Task to complete:
For this exercise, write out every entry exactly and leave the pictures out.

Material for the task:
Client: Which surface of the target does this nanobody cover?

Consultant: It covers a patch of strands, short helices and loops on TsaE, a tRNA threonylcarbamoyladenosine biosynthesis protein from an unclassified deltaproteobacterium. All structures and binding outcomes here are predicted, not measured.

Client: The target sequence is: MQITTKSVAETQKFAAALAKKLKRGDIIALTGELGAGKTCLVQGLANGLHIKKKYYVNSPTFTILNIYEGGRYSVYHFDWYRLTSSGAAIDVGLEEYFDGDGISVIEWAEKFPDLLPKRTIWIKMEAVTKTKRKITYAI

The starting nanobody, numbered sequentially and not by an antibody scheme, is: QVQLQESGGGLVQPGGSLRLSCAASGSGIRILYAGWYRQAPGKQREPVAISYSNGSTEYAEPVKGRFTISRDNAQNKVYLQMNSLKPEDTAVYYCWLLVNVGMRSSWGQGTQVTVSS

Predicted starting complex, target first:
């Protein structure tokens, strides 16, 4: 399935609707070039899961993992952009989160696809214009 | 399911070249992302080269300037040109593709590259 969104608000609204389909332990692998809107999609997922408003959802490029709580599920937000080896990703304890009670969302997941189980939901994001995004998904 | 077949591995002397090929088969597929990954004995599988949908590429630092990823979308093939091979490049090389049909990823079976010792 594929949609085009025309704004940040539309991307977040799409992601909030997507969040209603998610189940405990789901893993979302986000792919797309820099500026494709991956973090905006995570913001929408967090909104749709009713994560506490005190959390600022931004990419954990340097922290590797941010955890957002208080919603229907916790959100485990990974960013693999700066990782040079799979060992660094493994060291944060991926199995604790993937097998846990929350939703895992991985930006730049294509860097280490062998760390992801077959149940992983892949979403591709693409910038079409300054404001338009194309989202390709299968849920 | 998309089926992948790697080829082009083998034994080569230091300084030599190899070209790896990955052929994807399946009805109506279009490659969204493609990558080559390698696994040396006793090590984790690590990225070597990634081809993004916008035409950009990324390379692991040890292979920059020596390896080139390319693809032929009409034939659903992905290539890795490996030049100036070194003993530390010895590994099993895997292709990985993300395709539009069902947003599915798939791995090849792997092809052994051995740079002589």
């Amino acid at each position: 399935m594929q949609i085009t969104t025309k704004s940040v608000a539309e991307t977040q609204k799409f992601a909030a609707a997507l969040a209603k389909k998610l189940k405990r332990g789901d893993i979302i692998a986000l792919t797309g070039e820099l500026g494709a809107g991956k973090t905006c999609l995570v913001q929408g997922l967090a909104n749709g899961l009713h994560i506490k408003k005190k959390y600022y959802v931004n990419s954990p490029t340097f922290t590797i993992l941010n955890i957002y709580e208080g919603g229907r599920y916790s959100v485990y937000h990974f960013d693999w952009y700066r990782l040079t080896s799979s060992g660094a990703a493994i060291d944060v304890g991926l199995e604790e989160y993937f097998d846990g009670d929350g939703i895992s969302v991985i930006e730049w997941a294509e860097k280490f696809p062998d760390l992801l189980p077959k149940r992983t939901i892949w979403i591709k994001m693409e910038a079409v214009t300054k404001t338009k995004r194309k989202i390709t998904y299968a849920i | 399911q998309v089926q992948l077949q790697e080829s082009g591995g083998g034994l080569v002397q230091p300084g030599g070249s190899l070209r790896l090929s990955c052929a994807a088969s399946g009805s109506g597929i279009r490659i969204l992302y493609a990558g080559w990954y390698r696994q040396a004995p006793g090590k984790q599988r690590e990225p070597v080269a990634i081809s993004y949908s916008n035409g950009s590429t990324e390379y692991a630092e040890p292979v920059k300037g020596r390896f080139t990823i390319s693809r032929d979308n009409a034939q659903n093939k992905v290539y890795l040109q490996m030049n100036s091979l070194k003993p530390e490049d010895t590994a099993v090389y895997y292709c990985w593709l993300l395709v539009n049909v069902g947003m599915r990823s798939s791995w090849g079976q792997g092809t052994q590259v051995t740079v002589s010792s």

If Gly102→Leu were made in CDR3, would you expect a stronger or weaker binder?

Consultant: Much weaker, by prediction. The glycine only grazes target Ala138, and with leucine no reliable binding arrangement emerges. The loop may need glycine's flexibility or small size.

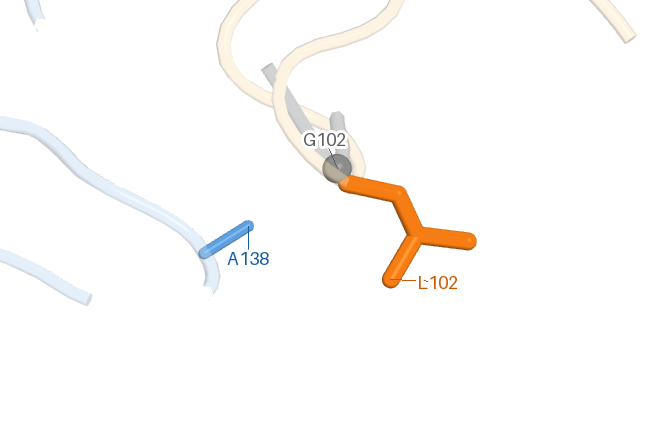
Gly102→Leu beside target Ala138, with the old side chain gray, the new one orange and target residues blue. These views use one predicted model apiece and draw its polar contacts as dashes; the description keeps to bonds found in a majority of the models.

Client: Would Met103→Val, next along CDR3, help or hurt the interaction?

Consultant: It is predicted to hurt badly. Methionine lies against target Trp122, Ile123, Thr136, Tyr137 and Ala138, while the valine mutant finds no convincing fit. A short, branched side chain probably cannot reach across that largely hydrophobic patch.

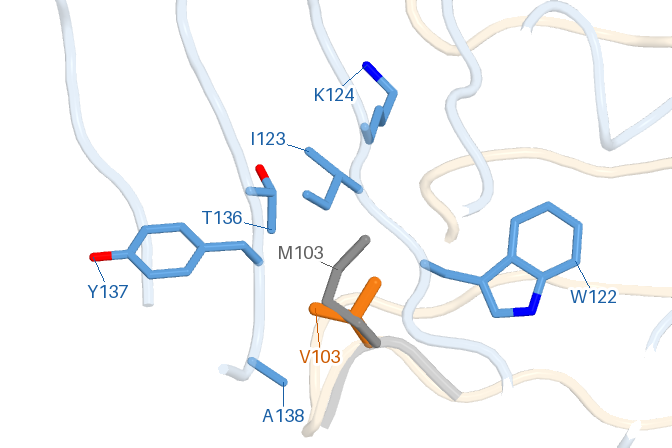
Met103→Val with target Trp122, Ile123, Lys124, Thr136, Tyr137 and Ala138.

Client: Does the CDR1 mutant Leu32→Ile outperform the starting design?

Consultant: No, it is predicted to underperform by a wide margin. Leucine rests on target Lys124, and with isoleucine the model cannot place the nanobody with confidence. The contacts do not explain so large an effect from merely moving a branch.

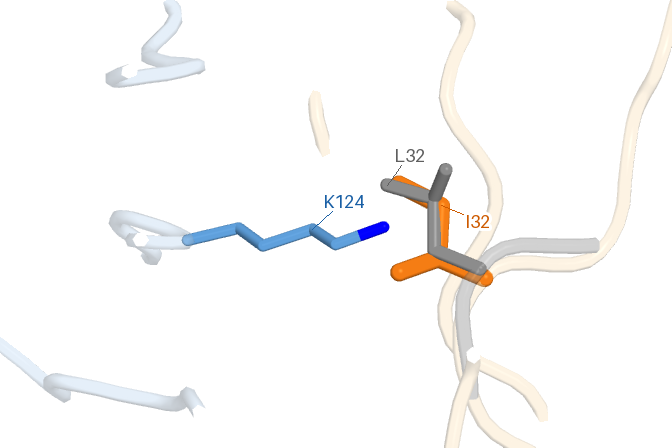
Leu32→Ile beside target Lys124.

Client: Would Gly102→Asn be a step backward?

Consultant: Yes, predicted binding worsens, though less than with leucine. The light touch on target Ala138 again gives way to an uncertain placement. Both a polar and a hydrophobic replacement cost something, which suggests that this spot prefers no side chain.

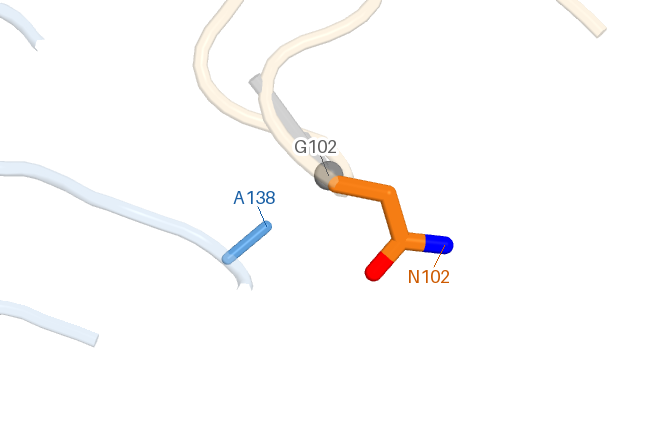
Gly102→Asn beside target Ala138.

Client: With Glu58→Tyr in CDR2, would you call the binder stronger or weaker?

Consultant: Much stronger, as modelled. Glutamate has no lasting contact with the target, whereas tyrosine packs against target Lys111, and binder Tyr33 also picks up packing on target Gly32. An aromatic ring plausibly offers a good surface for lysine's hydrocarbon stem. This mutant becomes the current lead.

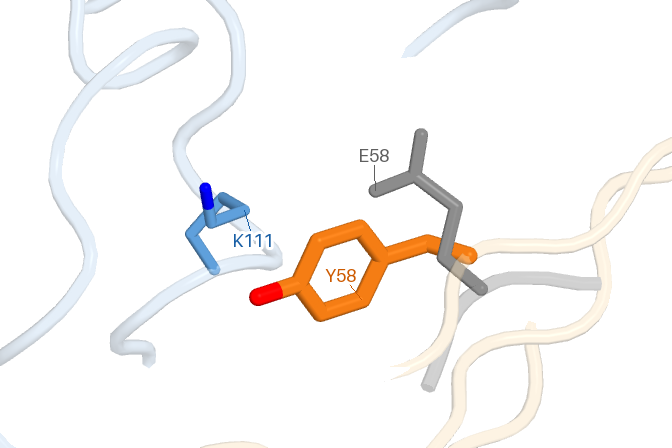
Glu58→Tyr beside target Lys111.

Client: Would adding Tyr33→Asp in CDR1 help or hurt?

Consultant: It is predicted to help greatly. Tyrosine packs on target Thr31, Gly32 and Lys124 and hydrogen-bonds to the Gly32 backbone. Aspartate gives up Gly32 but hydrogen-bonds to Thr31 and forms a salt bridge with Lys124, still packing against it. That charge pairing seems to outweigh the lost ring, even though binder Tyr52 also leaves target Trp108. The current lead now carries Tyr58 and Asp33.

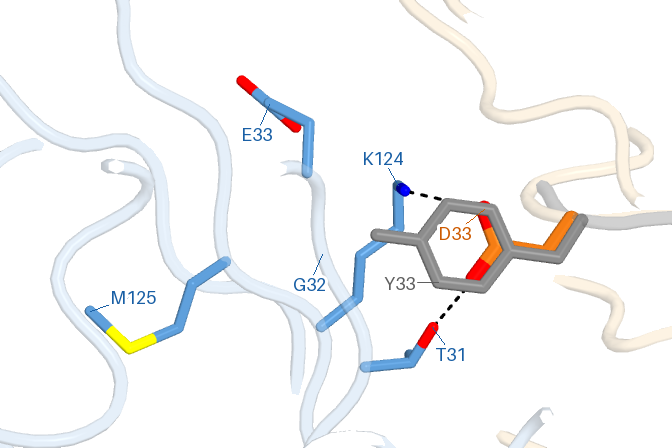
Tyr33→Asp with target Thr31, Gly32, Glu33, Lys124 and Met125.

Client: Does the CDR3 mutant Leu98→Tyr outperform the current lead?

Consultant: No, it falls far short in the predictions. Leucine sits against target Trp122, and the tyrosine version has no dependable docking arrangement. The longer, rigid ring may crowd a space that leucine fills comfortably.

Written answer:
Client: Which surface of the target does this nanobody cover?

Consultant: It covers a patch of strands, short helices and loops on TsaE, a tRNA threonylcarbamoyladenosine biosynthesis protein from an unclassified deltaproteobacterium. All structures and binding outcomes here are predicted, not measured.

Client: The target sequence is: MQITTKSVAETQKFAAALAKKLKRGDIIALTGELGAGKTCLVQGLANGLHIKKKYYVNSPTFTILNIYEGGRYSVYHFDWYRLTSSGAAIDVGLEEYFDGDGISVIEWAEKFPDLLPKRTIWIKMEAVTKTKRKITYAI

The starting nanobody, numbered sequentially and not by an antibody scheme, is: QVQLQESGGGLVQPGGSLRLSCAASGSGIRILYAGWYRQAPGKQREPVAISYSNGSTEYAEPVKGRFTISRDNAQNKVYLQMNSLKPEDTAVYYCWLLVNVGMRSSWGQGTQVTVSS

Predicted starting complex, target first:
């Protein structure tokens, strides 16, 4: 399935609707070039899961993992952009989160696809214009 | 399911070249992302080269300037040109593709590259 969104608000609204389909332990692998809107999609997922408003959802490029709580599920937000080896990703304890009670969302997941189980939901994001995004998904 | 077949591995002397090929088969597929990954004995599988949908590429630092990823979308093939091979490049090389049909990823079976010792 594929949609085009025309704004940040539309991307977040799409992601909030997507969040209603998610189940405990789901893993979302986000792919797309820099500026494709991956973090905006995570913001929408967090909104749709009713994560506490005190959390600022931004990419954990340097922290590797941010955890957002208080919603229907916790959100485990990974960013693999700066990782040079799979060992660094493994060291944060991926199995604790993937097998846990929350939703895992991985930006730049294509860097280490062998760390992801077959149940992983892949979403591709693409910038079409300054404001338009194309989202390709299968849920 | 998309089926992948790697080829082009083998034994080569230091300084030599190899070209790896990955052929994807399946009805109506279009490659969204493609990558080559390698696994040396006793090590984790690590990225070597990634081809993004916008035409950009990324390379692991040890292979920059020596390896080139390319693809032929009409034939659903992905290539890795490996030049100036070194003993530390010895590994099993895997292709990985993300395709539009069902947003599915798939791995090849792997092809052994051995740079002589």
């Amino acid at each position: 399935m594929q949609i085009t969104t025309k704004s940040v608000a539309e991307t977040q609204k799409f992601a909030a609707a997507l969040a209603k389909k998610l189940k405990r332990g789901d893993i979302i692998a986000l792919t797309g070039e820099l500026g494709a809107g991956k973090t905006c999609l995570v913001q929408g997922l967090a909104n749709g899961l009713h994560i506490k408003k005190k959390y600022y959802v931004n990419s954990p490029t340097f922290t590797i993992l941010n955890i957002y709580e208080g919603g229907r599920y916790s959100v485990y937000h990974f960013d693999w952009y700066r990782l040079t080896s799979s060992g660094a990703a493994i060291d944060v304890g991926l199995e604790e989160y993937f097998d846990g009670d929350g939703i895992s969302v991985i930006e730049w997941a294509e860097k280490f696809p062998d760390l992801l189980p077959k149940r992983t939901i892949w979403i591709k994001m693409e910038a079409v214009t300054k404001t338009k995004r194309k989202i390709t998904y299968a849920i | 399911q998309v089926q992948l077949q790697e080829s082009g591995g083998g034994l080569v002397q230091p300084g030599g070249s190899l070209r790896l090929s990955c052929a994807a088969s399946g009805s109506g597929i279009r490659i969204l992302y493609a990558g080559w990954y390698r696994q040396a004995p006793g090590k984790q599988r690590e990225p070597v080269a990634i081809s993004y949908s916008n035409g950009s590429t990324e390379y692991a630092e040890p292979v920059k300037g020596r390896f080139t990823i390319s693809r032929d979308n009409a034939q659903n093939k992905v290539y890795l040109q490996m030049n100036s091979l070194k003993p530390e490049d010895t590994a099993v090389y895997y292709c990985w593709l993300l395709v539009n049909v069902g947003m599915r990823s798939s791995w090849g079976q792997g092809t052994q590259v051995t740079v002589s010792s």

If Gly102→Leu were made in CDR3, would you expect a stronger or weaker binder?

Consultant: Much weaker, by prediction. The glycine only grazes target Ala138, and with leucine no reliable binding arrangement emerges. The loop may need glycine's flexibility or small size.

Gly102→Leu beside target Ala138, with the old side chain gray, the new one orange and target residues blue. These views use one predicted model apiece and draw its polar contacts as dashes; the description keeps to bonds found in a majority of the models.

Client: Would Met103→Val, next along CDR3, help or hurt the interaction?

Consultant: It is predicted to hurt badly. Methionine lies against target Trp122, Ile123, Thr136, Tyr137 and Ala138, while the valine mutant finds no convincing fit. A short, branched side chain probably cannot reach across that largely hydrophobic patch.

Met103→Val with target Trp122, Ile123, Lys124, Thr136, Tyr137 and Ala138.

Client: Does the CDR1 mutant Leu32→Ile outperform the starting design?

Consultant: No, it is predicted to underperform by a wide margin. Leucine rests on target Lys124, and with isoleucine the model cannot place the nanobody with confidence. The contacts do not explain so large an effect from merely moving a branch.

Leu32→Ile beside target Lys124.

Client: Would Gly102→Asn be a step backward?

Consultant: Yes, predicted binding worsens, though less than with leucine. The light touch on target Ala138 again gives way to an uncertain placement. Both a polar and a hydrophobic replacement cost something, which suggests that this spot prefers no side chain.

Gly102→Asn beside target Ala138.

Client: With Glu58→Tyr in CDR2, would you call the binder stronger or weaker?

Consultant: Much stronger, as modelled. Glutamate has no lasting contact with the target, whereas tyrosine packs against target Lys111, and binder Tyr33 also picks up packing on target Gly32. An aromatic ring plausibly offers a good surface for lysine's hydrocarbon stem. This mutant becomes the current lead.

Glu58→Tyr beside target Lys111.

Client: Would adding Tyr33→Asp in CDR1 help or hurt?

Consultant: It is predicted to help greatly. Tyrosine packs on target Thr31, Gly32 and Lys124 and hydrogen-bonds to the Gly32 backbone. Aspartate gives up Gly32 but hydrogen-bonds to Thr31 and forms a salt bridge with Lys124, still packing against it. That charge pairing seems to outweigh the lost ring, even though binder Tyr52 also leaves target Trp108. The current lead now carries Tyr58 and Asp33.

Tyr33→Asp with target Thr31, Gly32, Glu33, Lys124 and Met125.

Client: Does the CDR3 mutant Leu98→Tyr outperform the current lead?

Consultant: No, it falls far short in the predictions. Leucine sits against target Trp122, and the tyrosine version has no dependable docking arrangement. The longer, rigid ring may crowd a space that leucine fills comfortably.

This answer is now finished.